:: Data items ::
○ ○ ○ ○ ○
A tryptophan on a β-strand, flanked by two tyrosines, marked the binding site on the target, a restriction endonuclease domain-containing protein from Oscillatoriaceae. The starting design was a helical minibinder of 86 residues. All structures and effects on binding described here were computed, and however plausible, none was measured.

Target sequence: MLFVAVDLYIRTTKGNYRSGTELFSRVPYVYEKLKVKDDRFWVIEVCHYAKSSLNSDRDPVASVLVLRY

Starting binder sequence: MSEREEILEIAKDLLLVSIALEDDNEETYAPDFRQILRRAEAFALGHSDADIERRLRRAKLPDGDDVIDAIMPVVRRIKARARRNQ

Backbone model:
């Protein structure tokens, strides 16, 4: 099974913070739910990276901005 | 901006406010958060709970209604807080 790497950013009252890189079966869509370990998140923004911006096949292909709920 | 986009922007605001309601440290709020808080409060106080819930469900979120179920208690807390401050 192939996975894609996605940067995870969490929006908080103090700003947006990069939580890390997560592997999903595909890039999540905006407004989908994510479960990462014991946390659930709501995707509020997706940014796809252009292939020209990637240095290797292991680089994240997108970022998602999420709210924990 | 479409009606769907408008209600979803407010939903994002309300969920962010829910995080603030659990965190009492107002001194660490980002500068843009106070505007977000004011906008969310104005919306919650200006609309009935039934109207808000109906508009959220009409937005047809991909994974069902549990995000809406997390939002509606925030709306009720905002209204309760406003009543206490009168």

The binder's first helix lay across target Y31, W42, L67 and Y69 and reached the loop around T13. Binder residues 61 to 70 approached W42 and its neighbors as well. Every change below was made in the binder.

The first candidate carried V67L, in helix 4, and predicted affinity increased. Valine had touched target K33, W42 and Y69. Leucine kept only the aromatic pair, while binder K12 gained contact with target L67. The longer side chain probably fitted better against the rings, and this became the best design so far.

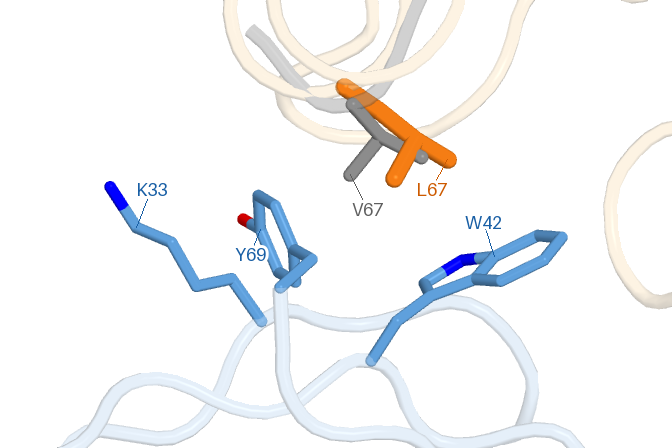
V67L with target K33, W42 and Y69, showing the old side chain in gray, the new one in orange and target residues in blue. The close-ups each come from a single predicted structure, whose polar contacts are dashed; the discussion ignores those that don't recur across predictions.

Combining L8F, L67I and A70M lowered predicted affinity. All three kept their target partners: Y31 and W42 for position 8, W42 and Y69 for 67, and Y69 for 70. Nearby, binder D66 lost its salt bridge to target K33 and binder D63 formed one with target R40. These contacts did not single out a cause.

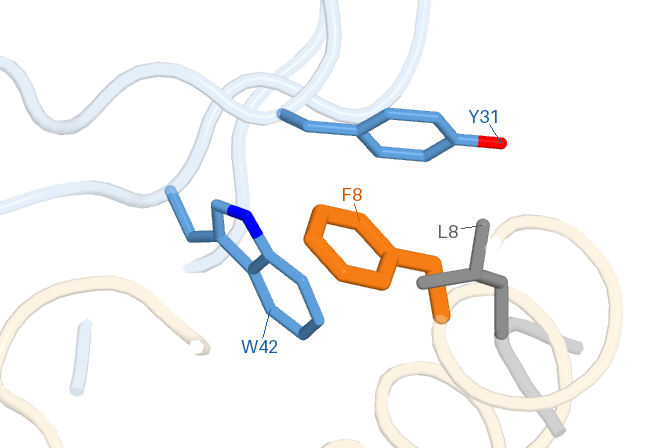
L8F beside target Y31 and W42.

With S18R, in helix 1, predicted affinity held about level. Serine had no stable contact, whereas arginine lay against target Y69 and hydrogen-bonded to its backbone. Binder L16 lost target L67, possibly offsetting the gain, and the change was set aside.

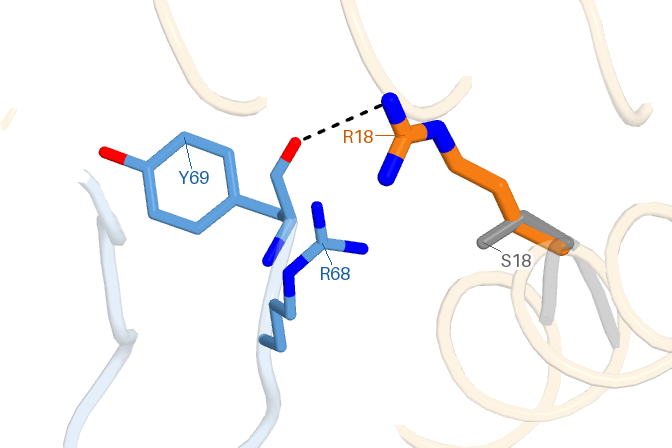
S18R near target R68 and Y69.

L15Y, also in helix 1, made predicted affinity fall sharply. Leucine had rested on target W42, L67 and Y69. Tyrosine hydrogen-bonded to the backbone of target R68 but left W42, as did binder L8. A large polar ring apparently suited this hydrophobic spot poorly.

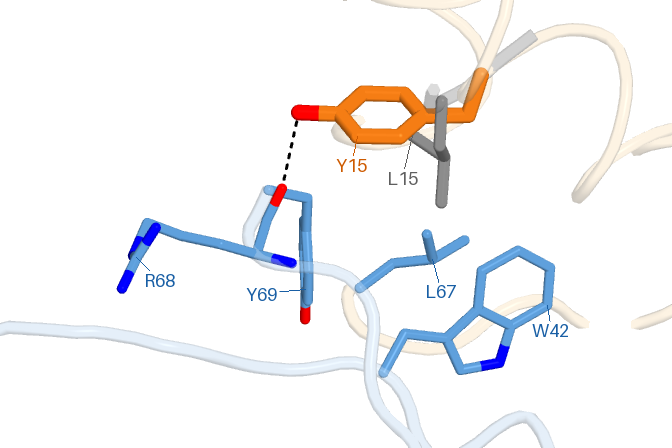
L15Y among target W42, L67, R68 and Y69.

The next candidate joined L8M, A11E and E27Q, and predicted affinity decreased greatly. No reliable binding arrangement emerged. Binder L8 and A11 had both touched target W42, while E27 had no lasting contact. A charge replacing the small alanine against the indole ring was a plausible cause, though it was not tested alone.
○ ○ ○ ○ ○
Identify each line in the entries with the word "sequence" and copy it.

:: Exercise answer ::
Target sequence: MLFVAVDLYIRTTKGNYRSGTELFSRVPYVYEKLKVKDDRFWVIEVCHYAKSSLNSDRDPVASVLVLRY
Starting binder sequence: MSEREEILEIAKDLLLVSIALEDDNEETYAPDFRQILRRAEAFALGHSDADIERRLRRAKLPDGDDVIDAIMPVVRRIKARARRNQ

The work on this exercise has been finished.